Doctrina de Santo Tomás sobre la necesidad de la fe

Aclaremos algunos conceptos antes de entrar en la exposición de la argumenta­ción de Acosta. Que el acto de fe sobrenatural es necesario para la justifica­ción del adulto es algo sostenido unánimemente por la Tradición de la Iglesia, desde la Sagrada Escritura y los Santos Padres, y definido por el Concilio de Trento. La sentencia bíblica fundamen­tal es aquella tomada de la Carta a los Hebreos en la que se lee que «[a Dios] sin fe es imposible complacerlo, pues el que se acerca a Dios debe creer que existe y que recompensa a quienes lo buscan» (Heb 11,6). San Agustín insistía en que todos los considerados justos incluso antes de la Encarnación habían tenido fe en Cristo. La manera como esto puede ser posible es explicada por Santo Tomás de Aquino, que distingue entre fe implícita y fe explí­cita. Dice Santo Tomás que se puede tener fe sobrenatural implícita en proposiciones que están contenidas en otras en las que se cree explícitamente (cf. De ver., q. 14, a. 11). Así, el que cree en Dios y en que es remunerador, creerá implícitamente en artículos de la fe que se encuentran contenidos en estos dos fundamentales, como la Trinidad o la Encarnación de Cristo (cf. STh II-II, q. 1, a. 7). Ahora bien, aunque se puede conocer por medios naturales que Dios existe, e incluso que es justo y remunerador, para la justificación no basta un conocimiento por la razón (cf. STh I-II q. 113, a. 4), sino que es necesario un conocimiento de fe sobrenatural que, según el mismo Doctor Angélico, tiene por causa a Dios tanto en el asentimiento como en la propuesta del contenido a creer, recibido de forma inmediata o mediante un predi­cador (cf. STh II-II, q. 6, a. 1).

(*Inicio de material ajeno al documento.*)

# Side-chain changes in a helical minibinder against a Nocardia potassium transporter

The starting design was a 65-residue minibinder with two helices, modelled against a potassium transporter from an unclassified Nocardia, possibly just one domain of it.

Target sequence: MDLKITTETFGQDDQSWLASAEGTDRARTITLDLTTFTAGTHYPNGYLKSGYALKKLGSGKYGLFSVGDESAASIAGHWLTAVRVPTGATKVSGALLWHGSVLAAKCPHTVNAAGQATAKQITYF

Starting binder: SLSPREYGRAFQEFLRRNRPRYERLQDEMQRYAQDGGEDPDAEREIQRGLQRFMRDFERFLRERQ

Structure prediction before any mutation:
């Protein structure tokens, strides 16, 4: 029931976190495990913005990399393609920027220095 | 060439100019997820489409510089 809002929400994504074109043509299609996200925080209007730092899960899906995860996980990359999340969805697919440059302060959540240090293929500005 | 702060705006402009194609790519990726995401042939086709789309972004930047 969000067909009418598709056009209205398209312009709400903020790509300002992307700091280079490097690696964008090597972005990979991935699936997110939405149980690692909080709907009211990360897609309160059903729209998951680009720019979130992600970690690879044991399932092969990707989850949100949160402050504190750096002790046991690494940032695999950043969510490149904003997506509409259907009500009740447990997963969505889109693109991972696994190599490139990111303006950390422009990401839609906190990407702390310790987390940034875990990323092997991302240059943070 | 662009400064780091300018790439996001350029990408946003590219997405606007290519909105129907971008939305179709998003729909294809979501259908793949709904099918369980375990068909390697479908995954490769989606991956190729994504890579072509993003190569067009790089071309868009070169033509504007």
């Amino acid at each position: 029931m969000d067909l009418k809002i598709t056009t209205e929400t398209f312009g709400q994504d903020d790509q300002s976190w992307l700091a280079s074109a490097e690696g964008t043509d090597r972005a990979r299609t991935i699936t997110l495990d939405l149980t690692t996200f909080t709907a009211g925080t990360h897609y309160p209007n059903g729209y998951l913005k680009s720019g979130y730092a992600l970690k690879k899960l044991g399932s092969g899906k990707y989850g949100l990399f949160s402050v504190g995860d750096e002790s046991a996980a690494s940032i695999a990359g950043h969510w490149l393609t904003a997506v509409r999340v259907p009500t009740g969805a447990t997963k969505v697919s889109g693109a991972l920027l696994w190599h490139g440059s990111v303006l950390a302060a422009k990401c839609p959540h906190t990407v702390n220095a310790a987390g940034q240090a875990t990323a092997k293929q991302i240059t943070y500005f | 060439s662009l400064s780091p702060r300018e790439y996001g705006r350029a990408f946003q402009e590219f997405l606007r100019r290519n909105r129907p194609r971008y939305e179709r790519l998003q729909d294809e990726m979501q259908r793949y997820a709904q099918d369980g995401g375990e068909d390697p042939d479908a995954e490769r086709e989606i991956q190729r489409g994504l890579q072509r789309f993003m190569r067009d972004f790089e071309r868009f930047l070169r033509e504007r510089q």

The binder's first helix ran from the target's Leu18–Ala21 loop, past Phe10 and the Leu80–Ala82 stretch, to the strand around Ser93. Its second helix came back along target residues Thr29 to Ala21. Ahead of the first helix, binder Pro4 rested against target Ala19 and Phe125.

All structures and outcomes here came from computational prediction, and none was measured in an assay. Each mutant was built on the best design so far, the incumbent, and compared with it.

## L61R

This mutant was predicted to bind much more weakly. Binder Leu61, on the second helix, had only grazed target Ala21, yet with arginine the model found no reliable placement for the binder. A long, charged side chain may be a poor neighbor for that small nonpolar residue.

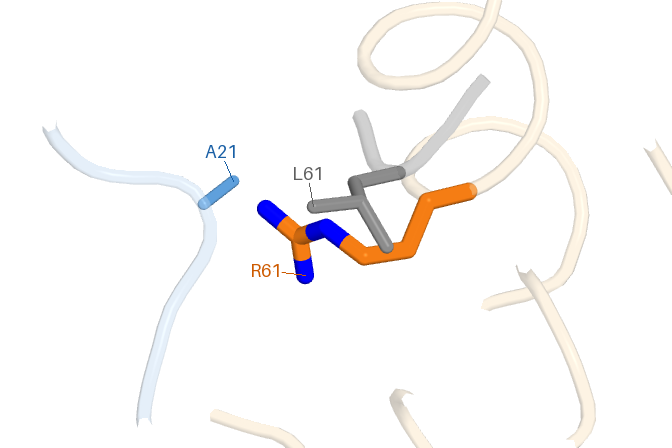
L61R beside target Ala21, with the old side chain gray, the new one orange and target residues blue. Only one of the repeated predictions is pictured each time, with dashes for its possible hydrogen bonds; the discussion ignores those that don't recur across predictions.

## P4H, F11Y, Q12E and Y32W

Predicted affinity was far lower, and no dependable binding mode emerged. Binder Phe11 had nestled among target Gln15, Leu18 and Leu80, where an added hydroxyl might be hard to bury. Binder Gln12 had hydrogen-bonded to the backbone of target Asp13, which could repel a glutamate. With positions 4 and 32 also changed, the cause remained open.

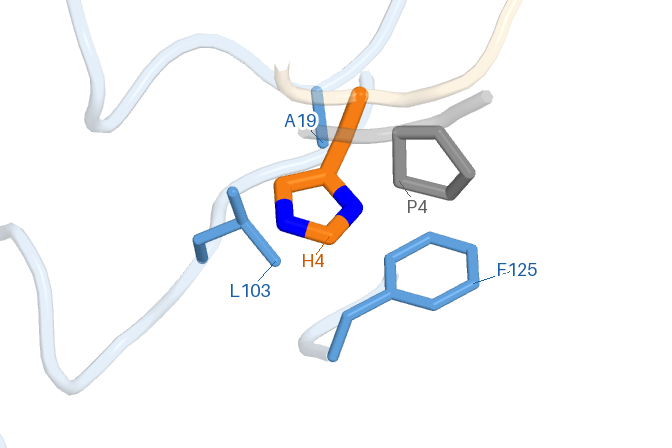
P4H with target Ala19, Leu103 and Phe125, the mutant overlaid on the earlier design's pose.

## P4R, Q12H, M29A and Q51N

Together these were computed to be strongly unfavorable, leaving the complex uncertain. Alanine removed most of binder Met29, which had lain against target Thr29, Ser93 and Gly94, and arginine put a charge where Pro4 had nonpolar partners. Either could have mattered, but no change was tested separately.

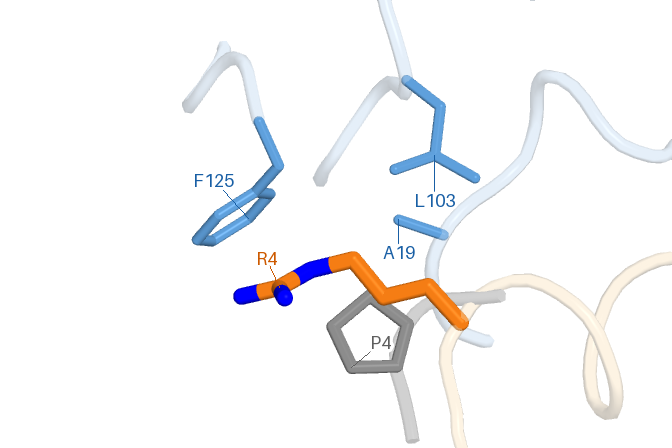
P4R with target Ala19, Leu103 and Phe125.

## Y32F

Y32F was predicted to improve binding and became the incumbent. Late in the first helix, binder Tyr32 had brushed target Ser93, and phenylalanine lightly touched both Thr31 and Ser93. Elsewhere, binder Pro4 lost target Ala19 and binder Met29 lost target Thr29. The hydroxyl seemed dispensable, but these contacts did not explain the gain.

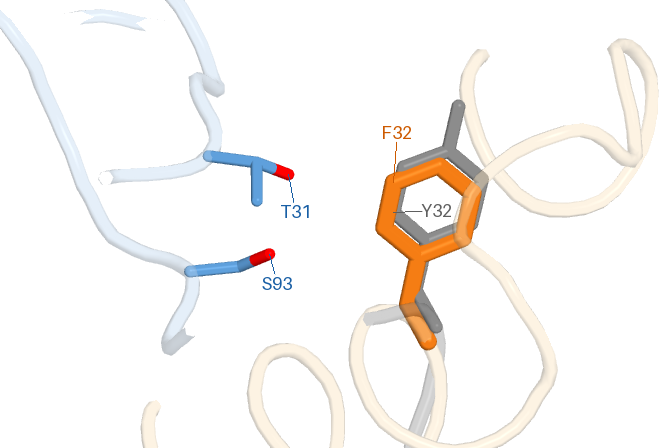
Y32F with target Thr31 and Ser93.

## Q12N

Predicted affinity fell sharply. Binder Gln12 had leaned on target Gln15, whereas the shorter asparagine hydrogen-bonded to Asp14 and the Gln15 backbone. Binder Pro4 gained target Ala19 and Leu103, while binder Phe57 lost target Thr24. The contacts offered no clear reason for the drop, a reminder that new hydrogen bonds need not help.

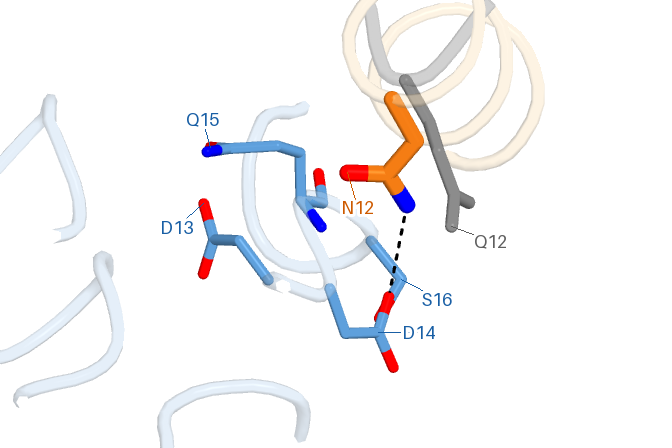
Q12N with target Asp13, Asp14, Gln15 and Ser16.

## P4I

Cuando Santo Tomás se pregunta cuáles son los contenidos mínimos necesarios para el acto de fe que forma parte de la justificación, responde que varían en función de las épocas. Antes de la predicación del Evangelio, los mayores en el pueblo de Dios eran justificados por el conocimiento, no sólo de los dos principales artículos de la fe, sino también por el de la Encarnación de Cristo y de la Trinidad, contenidos en las profecías y sacrificios del Antiguo Testamento. A los menores en el Pueblo de Dios, en cambio, les bastaba con creer explícitamente en esos dos principales artículos de la fe, en Dios Remunerador, creyendo implícita­mente en la fe de sus mayores. Dice el Angélico que los paganos antes de la Encarnación debían ser considerados menores, por lo que a todos les bastaba con la fe implícita (cf. De ver., q. 14, a. 11; cf. In III Sent., d. 25, q. 2, a. 2, qc. 2).

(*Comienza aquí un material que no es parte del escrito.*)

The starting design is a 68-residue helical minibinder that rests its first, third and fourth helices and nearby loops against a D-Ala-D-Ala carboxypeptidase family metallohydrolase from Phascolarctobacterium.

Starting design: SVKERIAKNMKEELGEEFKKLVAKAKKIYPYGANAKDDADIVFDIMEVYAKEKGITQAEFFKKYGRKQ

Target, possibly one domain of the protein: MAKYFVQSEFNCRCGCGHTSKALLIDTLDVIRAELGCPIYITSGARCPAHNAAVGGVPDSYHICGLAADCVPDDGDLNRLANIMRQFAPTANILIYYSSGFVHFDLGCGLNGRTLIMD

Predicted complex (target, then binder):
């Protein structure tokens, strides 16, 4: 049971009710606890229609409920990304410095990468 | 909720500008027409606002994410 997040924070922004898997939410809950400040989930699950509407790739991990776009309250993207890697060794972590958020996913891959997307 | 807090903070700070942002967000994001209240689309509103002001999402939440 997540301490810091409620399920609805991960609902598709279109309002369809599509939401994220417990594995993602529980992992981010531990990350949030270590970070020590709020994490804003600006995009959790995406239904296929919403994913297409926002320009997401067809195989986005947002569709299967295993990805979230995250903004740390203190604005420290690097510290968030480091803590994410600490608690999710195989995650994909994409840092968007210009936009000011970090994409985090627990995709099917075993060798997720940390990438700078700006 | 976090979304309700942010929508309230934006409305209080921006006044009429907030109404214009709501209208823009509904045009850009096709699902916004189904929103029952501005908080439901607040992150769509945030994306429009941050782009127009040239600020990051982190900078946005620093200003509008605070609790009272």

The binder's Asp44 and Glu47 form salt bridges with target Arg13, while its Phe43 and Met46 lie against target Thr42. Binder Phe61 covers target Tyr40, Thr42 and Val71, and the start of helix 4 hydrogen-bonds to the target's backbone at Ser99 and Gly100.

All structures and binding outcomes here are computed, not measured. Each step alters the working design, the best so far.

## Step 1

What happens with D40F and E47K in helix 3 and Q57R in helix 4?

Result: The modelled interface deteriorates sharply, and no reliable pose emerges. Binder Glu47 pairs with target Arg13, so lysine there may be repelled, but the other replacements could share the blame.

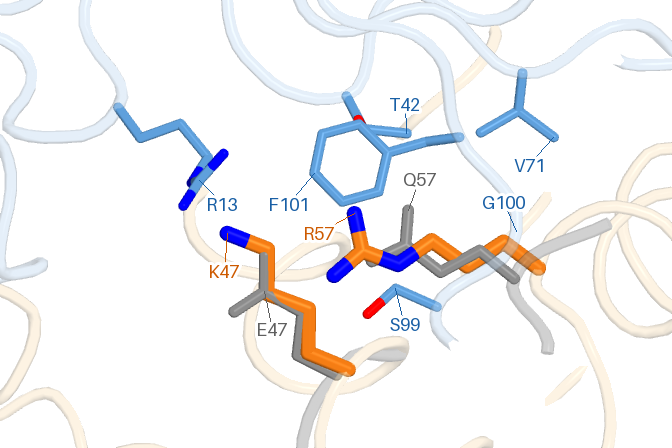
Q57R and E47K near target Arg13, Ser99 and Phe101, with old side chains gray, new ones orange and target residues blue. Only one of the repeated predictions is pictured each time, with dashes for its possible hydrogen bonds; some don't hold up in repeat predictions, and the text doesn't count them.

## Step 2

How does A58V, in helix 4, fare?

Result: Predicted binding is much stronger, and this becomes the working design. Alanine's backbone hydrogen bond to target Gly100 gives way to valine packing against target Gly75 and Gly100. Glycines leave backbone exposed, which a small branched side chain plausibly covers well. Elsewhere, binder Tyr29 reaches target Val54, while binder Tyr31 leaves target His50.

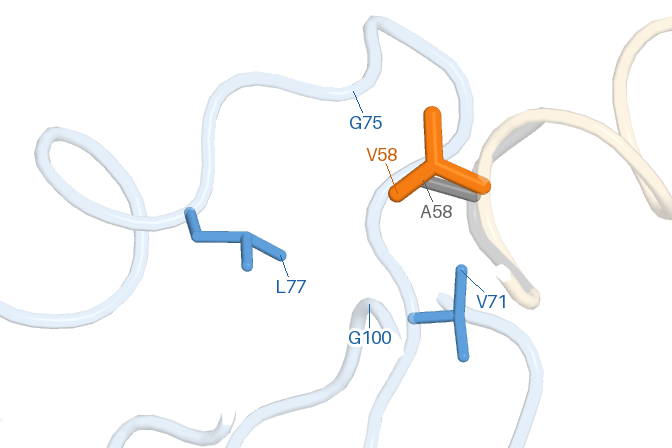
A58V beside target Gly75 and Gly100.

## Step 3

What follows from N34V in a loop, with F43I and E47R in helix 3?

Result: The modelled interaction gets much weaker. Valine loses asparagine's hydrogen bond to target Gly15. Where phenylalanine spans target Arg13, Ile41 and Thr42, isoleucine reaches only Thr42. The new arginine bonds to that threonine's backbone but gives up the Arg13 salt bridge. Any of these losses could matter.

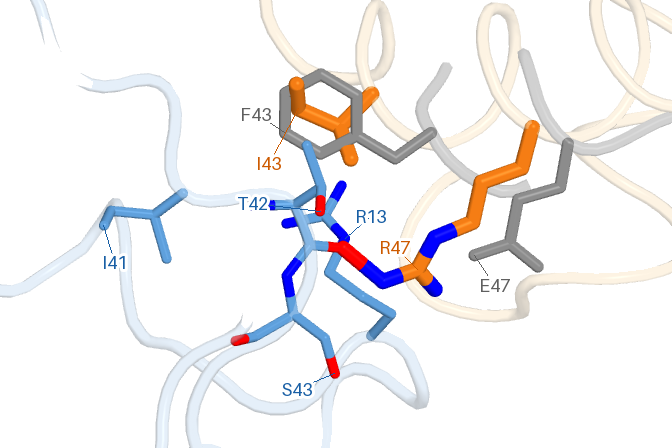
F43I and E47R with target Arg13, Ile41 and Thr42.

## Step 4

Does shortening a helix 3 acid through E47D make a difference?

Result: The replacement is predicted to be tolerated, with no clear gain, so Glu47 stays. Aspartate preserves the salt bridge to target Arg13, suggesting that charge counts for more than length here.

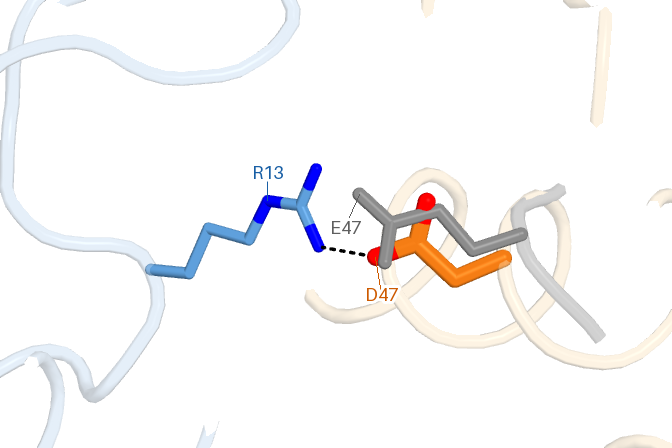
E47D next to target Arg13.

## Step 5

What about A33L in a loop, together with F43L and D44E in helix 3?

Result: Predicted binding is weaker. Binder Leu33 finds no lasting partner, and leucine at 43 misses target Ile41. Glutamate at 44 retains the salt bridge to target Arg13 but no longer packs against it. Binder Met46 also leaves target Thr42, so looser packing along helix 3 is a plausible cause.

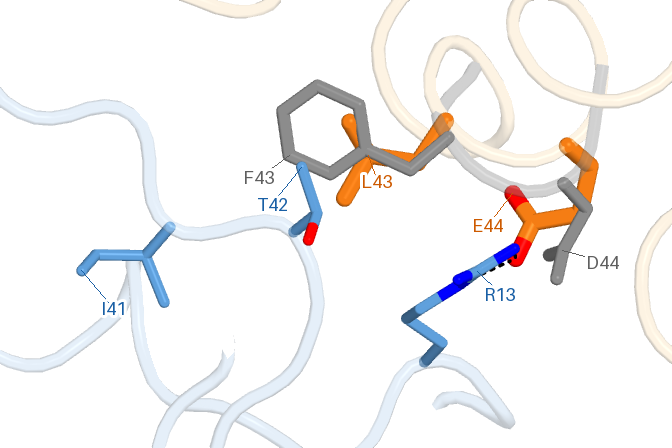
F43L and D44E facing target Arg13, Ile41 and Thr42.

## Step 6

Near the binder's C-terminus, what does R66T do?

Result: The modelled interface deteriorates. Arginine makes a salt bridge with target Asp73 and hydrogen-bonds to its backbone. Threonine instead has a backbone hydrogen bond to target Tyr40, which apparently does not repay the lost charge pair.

Sin embargo, Santo Tomás afirma que en el momento presente todos están obli­gados a tener fe explícita en Cristo para recibir la justificación (cf. STh II-II, q. 2, a. 7). Surge entonces la objeción lógica, traída de la universalidad del designio salvífico divino, aquél por el que «[Dios] quiere que todos los hombres se salven y lleguen al conocimiento de la verdad» (1Tim 2,4), de cómo llegarán a creer en Cristo aquellos a los que eventual­mente no pueda llegar la predicación evangélica. La respuesta es clara

Si alguien [criado en la selva o entre animales salvajes] siguiera la conducción de la razón natural en el apetito del bien y la huida del mal, ha de mantenerse, de modo certí­simo, que Dios o bien le revelaría por una inspiración interna las cosas que son nece­sarias para creer, o bien dispondría para él un predicador de la fe, así como envió a Pedro hasta Cornelio (De ver. q. 14, a. 11).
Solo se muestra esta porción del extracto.